[WHAT YOU NEED TO DO] Could you copy exactly the lines below from the one with "Predicted binding is" to the one with "Tyrosine in place of Ala16, with", inclusive, leaving out any pictures?

[Data entries]

###

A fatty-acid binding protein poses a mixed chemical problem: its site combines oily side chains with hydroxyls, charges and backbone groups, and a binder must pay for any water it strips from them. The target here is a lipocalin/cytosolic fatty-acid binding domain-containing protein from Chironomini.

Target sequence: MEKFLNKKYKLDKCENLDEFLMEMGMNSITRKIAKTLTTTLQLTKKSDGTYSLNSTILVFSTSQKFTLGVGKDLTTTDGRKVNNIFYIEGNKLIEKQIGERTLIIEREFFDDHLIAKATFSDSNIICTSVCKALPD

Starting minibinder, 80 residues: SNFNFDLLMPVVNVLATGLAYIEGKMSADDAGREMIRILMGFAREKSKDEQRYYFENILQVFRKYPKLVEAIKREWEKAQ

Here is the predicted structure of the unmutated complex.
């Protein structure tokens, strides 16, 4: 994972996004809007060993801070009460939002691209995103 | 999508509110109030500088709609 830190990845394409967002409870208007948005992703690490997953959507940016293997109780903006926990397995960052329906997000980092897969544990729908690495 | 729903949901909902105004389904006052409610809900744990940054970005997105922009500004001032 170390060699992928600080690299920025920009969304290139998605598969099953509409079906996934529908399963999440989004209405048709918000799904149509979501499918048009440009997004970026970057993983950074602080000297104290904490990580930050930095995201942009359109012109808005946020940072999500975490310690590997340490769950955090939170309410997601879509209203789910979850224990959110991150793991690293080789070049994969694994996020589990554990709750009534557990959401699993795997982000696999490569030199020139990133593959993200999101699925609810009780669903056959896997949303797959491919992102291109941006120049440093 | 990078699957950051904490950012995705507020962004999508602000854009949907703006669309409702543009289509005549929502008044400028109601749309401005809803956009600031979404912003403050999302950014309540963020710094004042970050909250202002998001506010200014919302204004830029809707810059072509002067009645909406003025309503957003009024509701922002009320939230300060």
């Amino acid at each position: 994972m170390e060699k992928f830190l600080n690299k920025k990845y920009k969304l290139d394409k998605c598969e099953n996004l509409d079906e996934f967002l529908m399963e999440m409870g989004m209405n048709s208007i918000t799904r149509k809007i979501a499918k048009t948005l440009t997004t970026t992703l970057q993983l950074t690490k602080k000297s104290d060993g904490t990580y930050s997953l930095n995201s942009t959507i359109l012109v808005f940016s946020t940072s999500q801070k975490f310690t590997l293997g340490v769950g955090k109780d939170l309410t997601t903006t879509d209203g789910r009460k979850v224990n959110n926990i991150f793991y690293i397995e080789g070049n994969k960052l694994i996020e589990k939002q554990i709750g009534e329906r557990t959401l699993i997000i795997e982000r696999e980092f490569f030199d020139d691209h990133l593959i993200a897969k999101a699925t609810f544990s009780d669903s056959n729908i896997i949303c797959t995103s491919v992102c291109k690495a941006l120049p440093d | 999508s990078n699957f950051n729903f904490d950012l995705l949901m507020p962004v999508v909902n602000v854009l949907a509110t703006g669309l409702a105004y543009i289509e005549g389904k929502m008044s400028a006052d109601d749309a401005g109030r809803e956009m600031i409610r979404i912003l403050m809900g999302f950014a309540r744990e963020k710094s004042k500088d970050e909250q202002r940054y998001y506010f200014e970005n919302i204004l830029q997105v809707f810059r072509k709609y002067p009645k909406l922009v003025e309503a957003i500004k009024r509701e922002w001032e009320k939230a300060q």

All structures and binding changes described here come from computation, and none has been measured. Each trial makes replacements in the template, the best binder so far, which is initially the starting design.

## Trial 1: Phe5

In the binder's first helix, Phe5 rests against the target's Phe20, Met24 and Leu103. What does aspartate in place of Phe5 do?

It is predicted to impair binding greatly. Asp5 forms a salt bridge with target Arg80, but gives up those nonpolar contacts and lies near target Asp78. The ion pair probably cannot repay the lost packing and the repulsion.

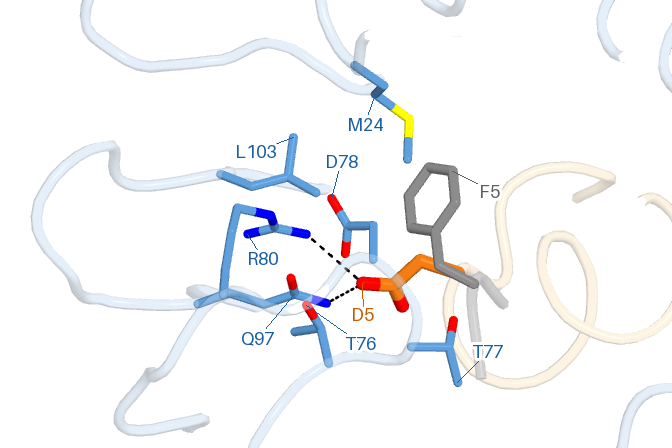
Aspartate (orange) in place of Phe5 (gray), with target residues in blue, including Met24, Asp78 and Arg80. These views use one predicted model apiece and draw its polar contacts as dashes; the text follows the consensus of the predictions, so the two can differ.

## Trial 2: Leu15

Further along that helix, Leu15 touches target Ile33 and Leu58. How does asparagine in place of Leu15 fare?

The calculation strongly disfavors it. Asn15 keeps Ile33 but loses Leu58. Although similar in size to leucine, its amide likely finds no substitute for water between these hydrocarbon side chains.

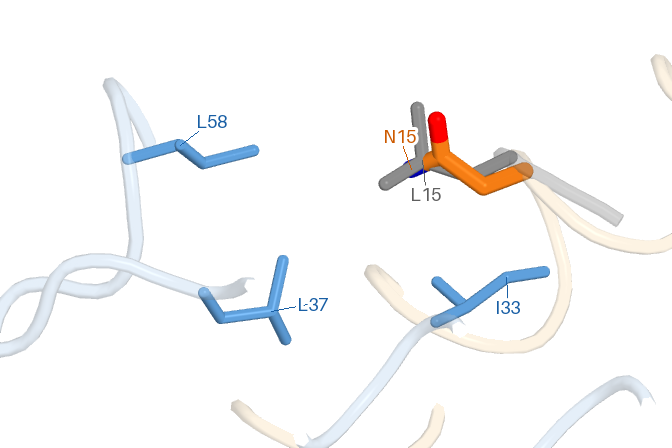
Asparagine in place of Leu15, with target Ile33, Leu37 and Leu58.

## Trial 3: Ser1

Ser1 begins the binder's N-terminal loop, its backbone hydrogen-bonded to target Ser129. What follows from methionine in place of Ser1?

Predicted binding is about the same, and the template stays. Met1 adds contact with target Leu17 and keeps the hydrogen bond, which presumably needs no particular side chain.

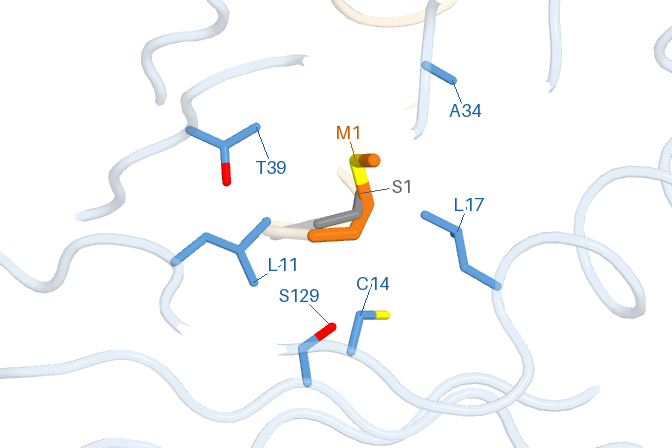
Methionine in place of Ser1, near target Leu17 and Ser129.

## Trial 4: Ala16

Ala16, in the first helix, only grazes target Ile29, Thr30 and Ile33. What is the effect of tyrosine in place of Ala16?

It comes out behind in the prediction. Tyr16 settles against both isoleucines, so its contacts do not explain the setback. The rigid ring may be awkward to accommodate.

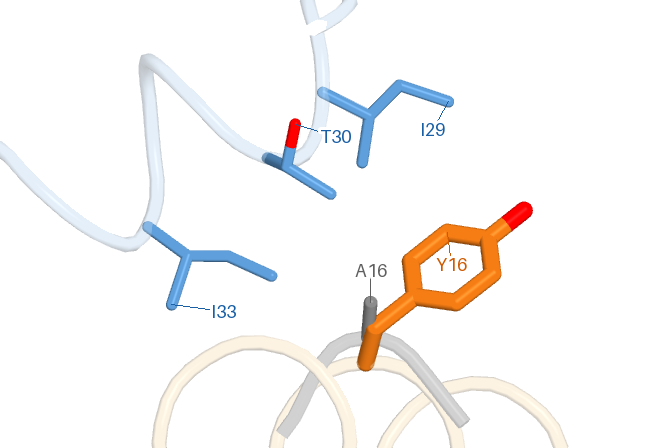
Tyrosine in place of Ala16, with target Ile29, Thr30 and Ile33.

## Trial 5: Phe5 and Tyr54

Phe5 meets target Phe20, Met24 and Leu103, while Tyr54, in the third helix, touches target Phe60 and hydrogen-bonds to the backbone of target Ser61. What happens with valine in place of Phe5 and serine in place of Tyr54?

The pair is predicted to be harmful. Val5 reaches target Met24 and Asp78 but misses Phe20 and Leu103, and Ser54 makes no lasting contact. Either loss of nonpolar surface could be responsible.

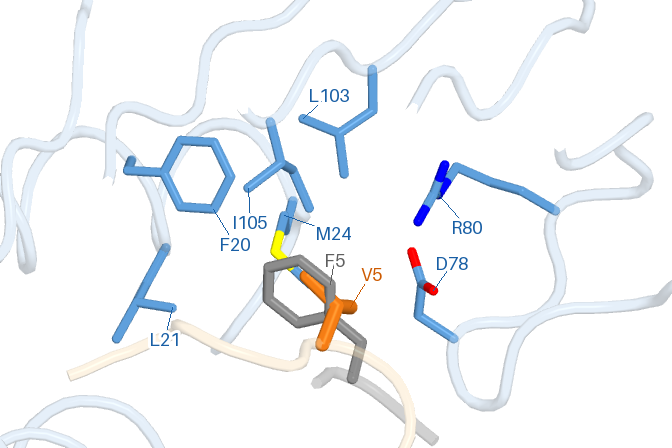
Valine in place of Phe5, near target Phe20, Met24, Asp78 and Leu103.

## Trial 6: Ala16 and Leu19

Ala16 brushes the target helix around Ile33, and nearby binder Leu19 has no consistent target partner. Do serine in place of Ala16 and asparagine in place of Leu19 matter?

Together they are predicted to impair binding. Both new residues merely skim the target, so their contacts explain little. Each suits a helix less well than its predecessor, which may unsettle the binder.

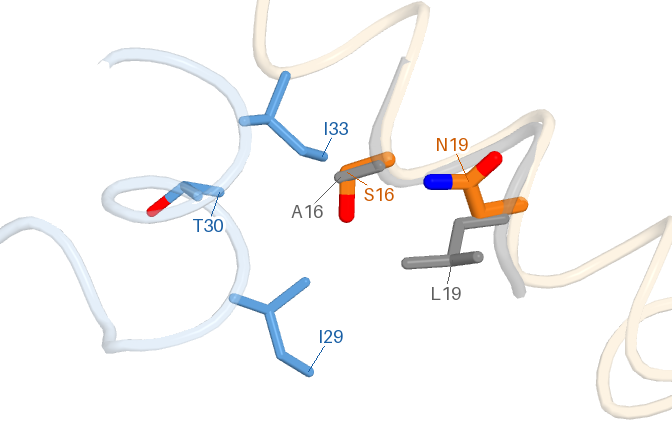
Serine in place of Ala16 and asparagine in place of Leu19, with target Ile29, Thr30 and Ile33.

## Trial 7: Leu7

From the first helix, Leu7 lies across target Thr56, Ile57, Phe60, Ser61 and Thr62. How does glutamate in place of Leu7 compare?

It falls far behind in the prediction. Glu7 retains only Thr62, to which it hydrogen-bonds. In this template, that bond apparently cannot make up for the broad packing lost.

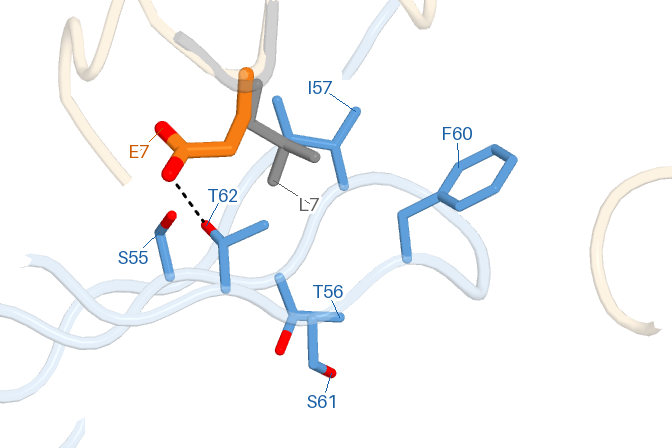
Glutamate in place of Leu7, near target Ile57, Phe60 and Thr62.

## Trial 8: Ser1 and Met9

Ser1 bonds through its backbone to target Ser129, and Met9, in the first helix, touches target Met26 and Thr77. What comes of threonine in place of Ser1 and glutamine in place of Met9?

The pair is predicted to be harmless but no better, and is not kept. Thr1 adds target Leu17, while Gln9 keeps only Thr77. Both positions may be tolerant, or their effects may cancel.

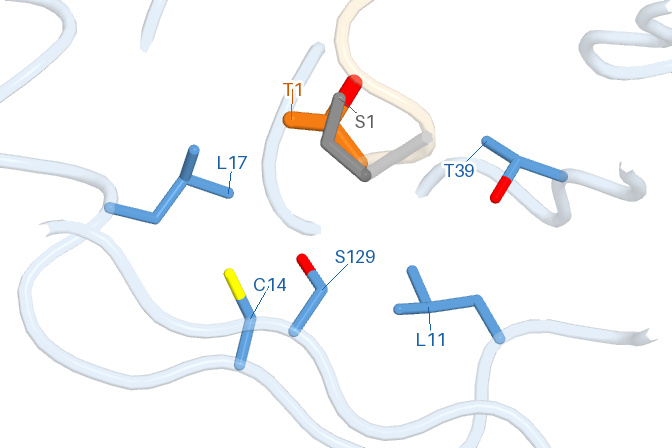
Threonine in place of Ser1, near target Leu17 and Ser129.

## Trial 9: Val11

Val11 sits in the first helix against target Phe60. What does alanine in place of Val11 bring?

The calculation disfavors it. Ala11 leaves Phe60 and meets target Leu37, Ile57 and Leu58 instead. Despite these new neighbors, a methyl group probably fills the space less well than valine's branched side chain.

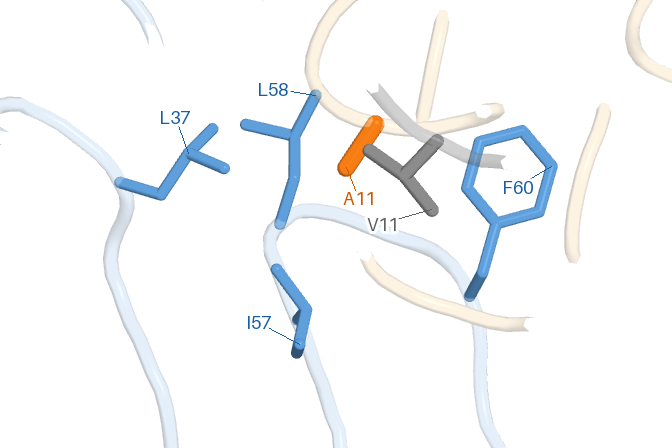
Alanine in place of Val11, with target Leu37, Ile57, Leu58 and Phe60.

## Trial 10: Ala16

###

[SOLUTION TO THIS PROBLEM]
Predicted binding is about the same, and the template stays. Met1 adds contact with target Leu17 and keeps the hydrogen bond, which presumably needs no particular side chain.

Methionine in place of Ser1, near target Leu17 and Ser129.

## Trial 4: Ala16

Ala16, in the first helix, only grazes target Ile29, Thr30 and Ile33. What is the effect of tyrosine in place of Ala16?

It comes out behind in the prediction. Tyr16 settles against both isoleucines, so its contacts do not explain the setback. The rigid ring may be awkward to accommodate.

Tyrosine in place of Ala16, with target Ile29, Thr30 and Ile33.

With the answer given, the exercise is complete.